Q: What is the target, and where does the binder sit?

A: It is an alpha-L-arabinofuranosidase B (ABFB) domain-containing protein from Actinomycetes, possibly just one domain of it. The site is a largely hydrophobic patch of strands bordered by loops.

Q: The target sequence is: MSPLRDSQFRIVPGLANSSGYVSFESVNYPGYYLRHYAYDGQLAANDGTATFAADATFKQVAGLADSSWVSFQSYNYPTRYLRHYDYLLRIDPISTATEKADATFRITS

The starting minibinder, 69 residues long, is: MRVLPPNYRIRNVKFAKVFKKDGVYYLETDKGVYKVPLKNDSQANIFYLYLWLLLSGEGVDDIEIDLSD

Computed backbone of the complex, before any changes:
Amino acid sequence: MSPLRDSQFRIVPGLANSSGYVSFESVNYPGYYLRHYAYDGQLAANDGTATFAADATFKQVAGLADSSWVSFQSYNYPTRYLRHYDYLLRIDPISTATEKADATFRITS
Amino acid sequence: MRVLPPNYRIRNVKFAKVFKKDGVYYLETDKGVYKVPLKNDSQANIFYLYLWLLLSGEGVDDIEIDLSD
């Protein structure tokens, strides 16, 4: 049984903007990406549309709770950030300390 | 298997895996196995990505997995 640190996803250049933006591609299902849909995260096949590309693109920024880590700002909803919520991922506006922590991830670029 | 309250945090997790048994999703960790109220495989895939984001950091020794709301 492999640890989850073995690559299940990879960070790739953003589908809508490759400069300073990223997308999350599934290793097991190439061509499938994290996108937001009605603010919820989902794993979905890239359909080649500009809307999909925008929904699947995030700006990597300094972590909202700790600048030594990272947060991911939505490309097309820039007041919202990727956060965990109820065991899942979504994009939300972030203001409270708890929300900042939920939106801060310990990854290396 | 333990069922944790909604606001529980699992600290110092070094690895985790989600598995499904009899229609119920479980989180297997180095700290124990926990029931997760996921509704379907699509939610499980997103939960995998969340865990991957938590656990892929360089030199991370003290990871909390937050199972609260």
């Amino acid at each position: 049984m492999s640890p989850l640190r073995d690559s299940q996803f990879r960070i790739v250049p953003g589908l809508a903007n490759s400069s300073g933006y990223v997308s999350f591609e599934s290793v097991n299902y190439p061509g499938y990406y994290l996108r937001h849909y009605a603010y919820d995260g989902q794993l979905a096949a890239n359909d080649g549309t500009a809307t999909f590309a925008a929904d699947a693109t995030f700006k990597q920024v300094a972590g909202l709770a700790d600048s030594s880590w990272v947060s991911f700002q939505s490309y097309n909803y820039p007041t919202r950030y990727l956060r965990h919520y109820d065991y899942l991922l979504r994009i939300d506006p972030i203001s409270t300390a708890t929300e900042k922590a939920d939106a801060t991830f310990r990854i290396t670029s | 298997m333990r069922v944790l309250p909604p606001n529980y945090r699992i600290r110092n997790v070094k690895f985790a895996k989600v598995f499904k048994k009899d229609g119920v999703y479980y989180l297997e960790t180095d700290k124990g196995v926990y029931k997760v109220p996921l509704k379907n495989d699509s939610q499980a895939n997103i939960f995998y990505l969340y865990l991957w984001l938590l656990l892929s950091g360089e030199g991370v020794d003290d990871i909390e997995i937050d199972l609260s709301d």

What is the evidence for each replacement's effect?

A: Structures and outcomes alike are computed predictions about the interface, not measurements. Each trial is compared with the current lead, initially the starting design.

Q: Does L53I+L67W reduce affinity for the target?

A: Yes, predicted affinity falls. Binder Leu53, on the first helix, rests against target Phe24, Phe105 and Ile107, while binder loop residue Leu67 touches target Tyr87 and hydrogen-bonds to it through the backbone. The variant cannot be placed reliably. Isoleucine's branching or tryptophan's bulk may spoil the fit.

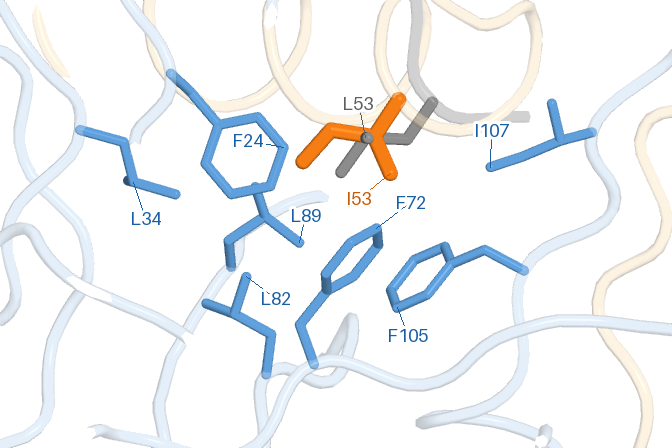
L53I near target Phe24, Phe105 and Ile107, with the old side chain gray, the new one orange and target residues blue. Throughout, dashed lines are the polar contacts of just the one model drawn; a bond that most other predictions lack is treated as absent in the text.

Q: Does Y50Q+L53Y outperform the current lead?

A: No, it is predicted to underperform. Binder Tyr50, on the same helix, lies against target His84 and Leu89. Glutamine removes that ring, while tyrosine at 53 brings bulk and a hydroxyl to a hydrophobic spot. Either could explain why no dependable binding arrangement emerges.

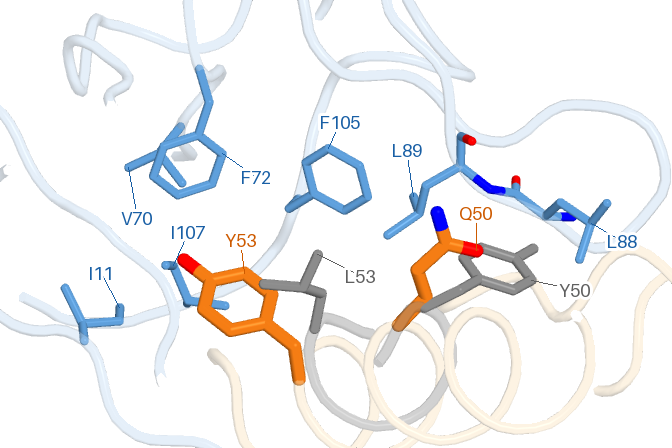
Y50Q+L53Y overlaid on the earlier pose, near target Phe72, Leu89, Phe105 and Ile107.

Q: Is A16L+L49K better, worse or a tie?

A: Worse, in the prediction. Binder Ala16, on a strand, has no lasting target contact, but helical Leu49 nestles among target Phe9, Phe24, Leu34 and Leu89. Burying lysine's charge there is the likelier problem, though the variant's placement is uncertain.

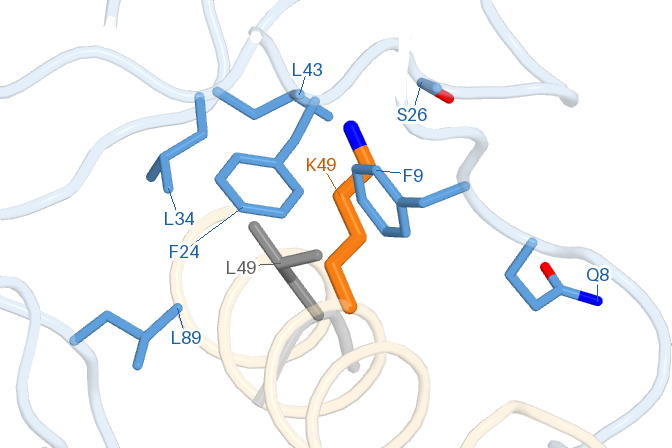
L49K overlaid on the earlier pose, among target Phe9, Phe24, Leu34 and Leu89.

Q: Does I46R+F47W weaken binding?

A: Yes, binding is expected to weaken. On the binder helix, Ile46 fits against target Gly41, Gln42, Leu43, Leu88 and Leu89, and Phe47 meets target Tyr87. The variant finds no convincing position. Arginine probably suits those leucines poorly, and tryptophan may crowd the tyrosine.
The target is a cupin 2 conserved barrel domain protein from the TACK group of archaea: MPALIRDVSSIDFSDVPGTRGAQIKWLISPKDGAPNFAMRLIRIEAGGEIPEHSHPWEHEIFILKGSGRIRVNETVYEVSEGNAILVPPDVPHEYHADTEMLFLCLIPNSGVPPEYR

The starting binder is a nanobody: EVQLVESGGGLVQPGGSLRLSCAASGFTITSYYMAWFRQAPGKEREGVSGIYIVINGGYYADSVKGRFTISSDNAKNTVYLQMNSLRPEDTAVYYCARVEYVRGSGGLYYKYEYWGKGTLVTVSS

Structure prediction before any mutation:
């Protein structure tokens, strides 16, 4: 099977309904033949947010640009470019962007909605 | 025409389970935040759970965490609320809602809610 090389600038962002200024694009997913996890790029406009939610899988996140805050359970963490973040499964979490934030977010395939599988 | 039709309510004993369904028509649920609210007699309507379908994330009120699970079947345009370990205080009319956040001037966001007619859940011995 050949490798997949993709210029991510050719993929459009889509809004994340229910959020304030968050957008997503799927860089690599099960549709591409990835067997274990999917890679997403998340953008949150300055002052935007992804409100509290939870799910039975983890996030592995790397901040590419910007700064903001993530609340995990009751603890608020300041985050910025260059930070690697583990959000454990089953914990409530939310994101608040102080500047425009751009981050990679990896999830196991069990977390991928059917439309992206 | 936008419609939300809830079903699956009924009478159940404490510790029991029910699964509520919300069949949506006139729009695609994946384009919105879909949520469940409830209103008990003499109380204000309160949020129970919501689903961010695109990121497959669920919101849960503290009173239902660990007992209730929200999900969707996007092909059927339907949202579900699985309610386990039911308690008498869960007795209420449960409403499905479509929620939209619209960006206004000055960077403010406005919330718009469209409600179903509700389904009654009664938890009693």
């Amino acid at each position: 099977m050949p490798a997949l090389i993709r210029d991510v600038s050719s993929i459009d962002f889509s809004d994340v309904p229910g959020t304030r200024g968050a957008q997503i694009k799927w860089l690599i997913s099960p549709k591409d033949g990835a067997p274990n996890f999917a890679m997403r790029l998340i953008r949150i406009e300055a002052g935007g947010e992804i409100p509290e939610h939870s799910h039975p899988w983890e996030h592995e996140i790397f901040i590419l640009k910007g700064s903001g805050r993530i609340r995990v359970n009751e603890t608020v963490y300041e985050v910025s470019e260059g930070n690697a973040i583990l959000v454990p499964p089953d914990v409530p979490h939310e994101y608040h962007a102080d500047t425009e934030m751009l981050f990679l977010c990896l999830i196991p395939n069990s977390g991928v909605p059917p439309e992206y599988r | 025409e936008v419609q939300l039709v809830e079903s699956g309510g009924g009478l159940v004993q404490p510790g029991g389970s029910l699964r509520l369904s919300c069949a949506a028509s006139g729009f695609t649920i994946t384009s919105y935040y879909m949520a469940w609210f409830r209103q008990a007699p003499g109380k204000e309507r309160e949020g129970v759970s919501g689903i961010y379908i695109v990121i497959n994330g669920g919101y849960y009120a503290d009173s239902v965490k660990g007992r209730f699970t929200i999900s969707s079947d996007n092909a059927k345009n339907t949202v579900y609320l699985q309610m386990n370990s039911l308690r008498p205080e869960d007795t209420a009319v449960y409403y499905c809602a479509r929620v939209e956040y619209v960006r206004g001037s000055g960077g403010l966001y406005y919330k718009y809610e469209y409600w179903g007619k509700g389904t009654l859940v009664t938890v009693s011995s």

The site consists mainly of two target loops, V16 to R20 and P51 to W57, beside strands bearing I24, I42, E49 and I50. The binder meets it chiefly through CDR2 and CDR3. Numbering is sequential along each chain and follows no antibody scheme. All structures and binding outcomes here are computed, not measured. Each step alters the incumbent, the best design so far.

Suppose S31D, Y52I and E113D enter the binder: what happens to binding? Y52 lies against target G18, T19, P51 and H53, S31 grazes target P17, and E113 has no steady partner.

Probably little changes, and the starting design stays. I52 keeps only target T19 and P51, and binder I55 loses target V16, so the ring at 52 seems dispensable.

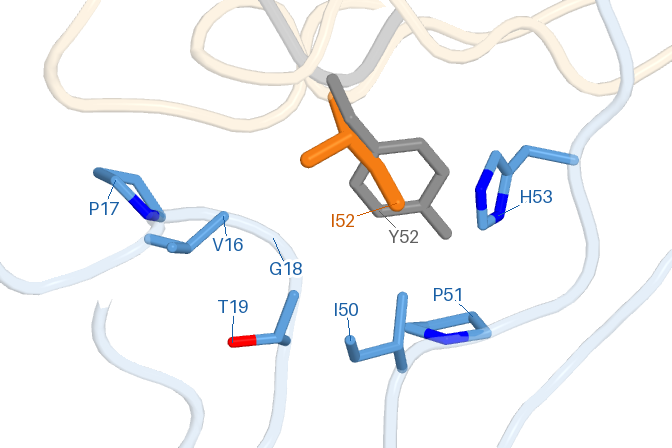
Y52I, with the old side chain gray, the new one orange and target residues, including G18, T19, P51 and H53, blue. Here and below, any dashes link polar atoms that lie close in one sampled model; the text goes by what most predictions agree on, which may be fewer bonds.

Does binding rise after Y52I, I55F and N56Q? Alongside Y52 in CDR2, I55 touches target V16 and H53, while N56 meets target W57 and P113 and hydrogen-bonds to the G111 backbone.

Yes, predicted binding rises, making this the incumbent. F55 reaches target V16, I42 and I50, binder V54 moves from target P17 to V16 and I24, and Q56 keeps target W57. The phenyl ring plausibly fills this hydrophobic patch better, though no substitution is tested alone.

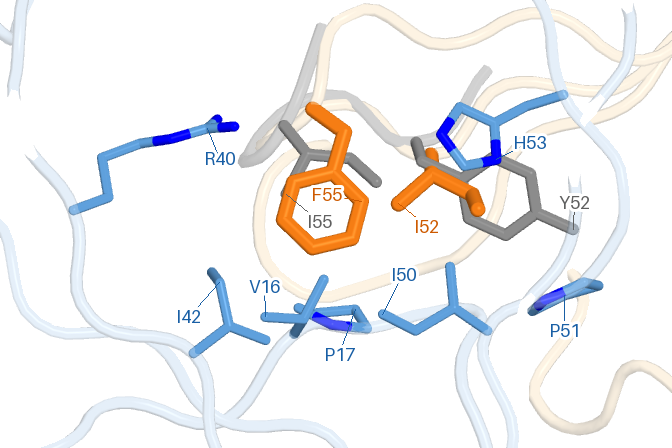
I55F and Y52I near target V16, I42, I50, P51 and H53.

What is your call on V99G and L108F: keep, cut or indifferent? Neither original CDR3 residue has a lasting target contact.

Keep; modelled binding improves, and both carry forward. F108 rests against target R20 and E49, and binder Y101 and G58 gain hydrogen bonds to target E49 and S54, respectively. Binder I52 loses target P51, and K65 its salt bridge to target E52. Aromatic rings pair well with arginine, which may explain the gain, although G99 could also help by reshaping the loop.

++++

* _YOUR TASK_
Check every line of the material for the string "changes" and give the number of lines that have it, without anything else.

* _YOUR RESPONSE_
2